→ REQUIRED WORK: Extract each line of the records below that contains the word "brushes".

→ Dataset entries:

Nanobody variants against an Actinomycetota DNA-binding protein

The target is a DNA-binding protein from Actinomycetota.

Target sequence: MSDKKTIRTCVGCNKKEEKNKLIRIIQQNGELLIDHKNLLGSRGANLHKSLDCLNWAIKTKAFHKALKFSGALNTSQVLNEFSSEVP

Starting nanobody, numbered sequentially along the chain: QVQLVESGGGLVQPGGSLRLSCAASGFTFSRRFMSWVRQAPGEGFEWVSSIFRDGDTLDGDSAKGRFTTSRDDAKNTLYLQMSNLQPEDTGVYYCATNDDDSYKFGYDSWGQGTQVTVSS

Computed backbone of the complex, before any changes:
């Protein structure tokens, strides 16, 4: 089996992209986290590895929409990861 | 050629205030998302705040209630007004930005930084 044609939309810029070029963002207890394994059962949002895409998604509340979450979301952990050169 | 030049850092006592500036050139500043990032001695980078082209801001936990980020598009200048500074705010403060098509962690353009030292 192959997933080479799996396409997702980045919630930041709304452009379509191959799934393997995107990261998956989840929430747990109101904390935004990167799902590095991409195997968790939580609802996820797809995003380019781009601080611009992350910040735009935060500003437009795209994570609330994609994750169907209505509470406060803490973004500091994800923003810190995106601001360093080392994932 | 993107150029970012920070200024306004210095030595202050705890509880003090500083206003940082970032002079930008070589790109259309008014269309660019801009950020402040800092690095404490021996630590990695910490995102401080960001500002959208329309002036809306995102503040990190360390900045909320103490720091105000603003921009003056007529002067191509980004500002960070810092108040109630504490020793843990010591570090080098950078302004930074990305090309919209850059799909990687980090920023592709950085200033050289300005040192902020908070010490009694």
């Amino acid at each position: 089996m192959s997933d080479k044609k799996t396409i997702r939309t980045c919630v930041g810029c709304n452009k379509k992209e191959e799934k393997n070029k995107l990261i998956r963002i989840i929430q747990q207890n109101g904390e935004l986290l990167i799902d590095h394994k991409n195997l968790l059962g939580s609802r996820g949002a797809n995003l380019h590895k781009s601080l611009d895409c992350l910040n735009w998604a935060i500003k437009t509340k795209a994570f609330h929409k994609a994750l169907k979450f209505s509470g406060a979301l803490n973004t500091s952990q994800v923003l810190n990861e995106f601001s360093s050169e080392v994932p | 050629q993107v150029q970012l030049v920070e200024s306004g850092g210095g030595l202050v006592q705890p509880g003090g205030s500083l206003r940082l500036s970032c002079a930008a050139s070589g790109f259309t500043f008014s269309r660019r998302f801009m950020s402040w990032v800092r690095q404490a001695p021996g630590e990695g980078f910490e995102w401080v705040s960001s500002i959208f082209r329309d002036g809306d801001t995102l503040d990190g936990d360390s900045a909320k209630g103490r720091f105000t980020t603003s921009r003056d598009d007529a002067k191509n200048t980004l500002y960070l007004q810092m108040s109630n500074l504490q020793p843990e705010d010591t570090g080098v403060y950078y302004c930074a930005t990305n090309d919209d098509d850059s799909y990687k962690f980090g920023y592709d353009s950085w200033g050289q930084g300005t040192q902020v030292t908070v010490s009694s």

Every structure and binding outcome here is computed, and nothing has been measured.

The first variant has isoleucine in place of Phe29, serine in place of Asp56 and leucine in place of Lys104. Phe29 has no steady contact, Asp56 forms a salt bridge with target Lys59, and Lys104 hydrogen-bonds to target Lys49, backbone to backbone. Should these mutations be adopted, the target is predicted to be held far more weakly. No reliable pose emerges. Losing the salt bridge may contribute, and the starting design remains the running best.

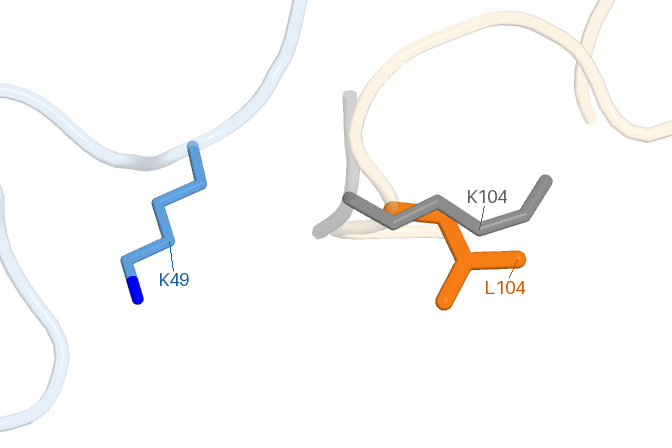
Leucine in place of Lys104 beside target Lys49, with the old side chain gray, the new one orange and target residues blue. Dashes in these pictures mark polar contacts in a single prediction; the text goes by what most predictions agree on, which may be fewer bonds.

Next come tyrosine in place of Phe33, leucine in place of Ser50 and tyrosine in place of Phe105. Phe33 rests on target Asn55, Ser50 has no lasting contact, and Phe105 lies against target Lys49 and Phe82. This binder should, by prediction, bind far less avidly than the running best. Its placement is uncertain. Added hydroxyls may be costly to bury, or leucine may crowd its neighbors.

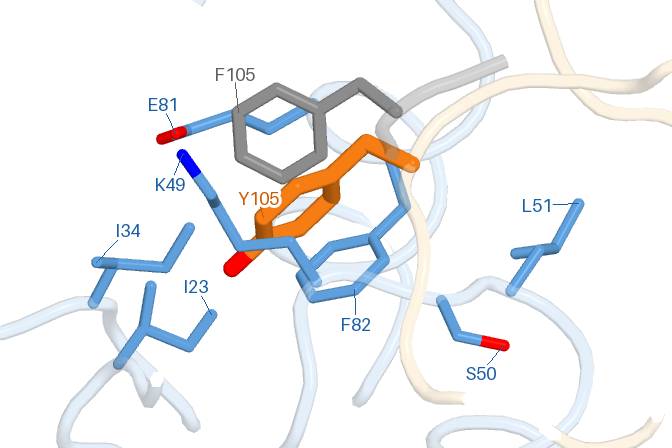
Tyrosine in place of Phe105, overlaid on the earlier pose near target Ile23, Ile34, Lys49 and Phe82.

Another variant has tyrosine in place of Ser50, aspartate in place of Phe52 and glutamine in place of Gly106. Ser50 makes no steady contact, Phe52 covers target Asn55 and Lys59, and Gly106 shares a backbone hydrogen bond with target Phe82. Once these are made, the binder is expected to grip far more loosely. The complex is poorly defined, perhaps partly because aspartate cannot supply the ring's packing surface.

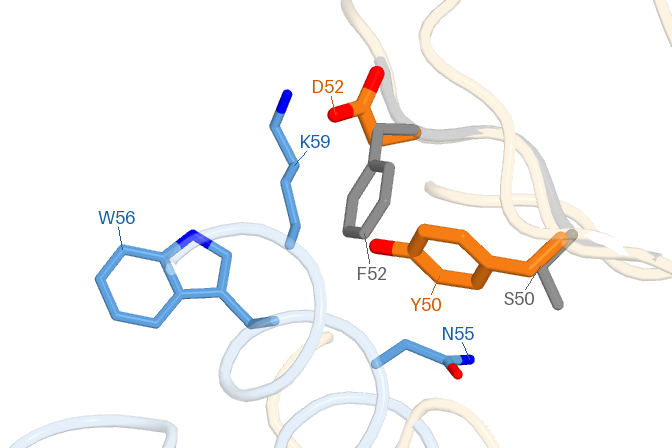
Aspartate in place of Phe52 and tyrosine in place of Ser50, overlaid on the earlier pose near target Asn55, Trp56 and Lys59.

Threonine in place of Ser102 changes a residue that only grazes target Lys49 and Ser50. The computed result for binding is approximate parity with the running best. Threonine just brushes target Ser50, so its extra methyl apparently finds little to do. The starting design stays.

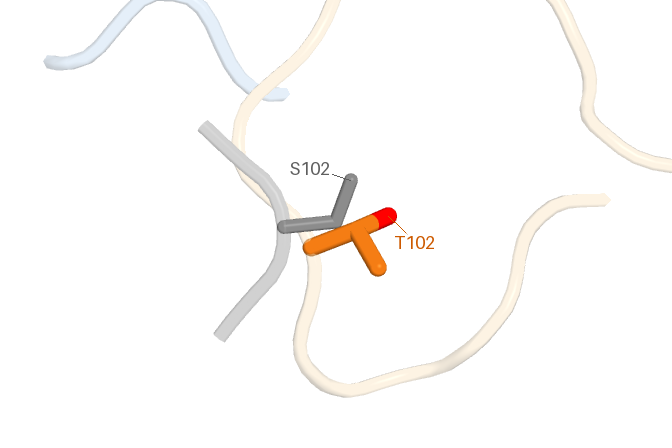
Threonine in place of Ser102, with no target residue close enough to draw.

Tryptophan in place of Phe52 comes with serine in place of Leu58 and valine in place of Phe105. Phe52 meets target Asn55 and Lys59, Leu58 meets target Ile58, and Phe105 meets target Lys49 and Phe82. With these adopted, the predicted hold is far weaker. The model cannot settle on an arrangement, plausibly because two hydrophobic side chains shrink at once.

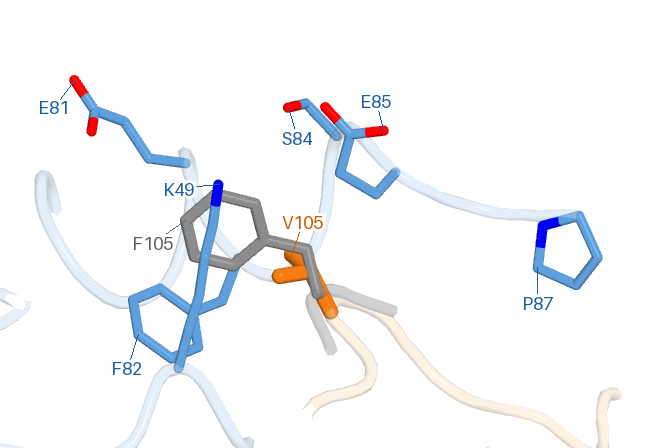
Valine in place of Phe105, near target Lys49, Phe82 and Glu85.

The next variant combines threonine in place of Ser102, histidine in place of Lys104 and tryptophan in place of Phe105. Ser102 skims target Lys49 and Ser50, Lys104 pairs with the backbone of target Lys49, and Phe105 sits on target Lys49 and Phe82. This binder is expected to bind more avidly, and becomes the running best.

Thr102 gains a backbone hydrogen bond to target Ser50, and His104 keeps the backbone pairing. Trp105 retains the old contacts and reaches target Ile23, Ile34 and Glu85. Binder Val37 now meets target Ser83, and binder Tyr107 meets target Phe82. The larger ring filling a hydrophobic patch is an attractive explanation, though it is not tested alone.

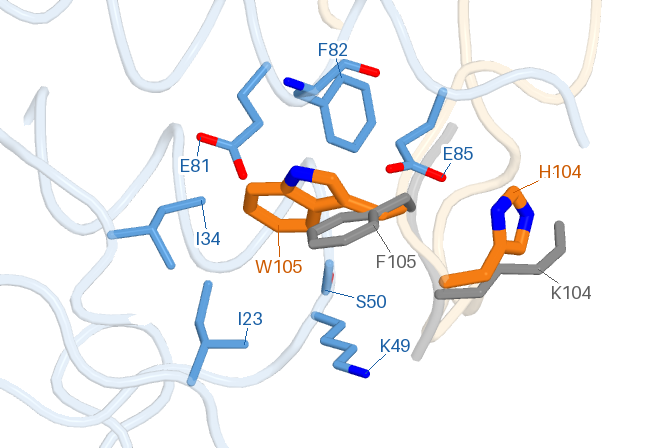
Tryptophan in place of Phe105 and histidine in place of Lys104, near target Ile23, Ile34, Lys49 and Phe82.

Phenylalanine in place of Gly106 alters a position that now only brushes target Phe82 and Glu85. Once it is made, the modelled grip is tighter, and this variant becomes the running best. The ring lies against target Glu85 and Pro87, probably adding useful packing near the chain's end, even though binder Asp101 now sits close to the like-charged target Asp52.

→ COMPLETED EXERCISE:
Threonine in place of Ser102 changes a residue that only grazes target Lys49 and Ser50. The computed result for binding is approximate parity with the running best. Threonine just brushes target Ser50, so its extra methyl apparently finds little to do. The starting design stays.
Phenylalanine in place of Gly106 alters a position that now only brushes target Phe82 and Glu85. Once it is made, the modelled grip is tighter, and this variant becomes the running best. The ring lies against target Glu85 and Pro87, probably adding useful packing near the chain's end, even though binder Asp101 now sits close to the like-charged target Asp52.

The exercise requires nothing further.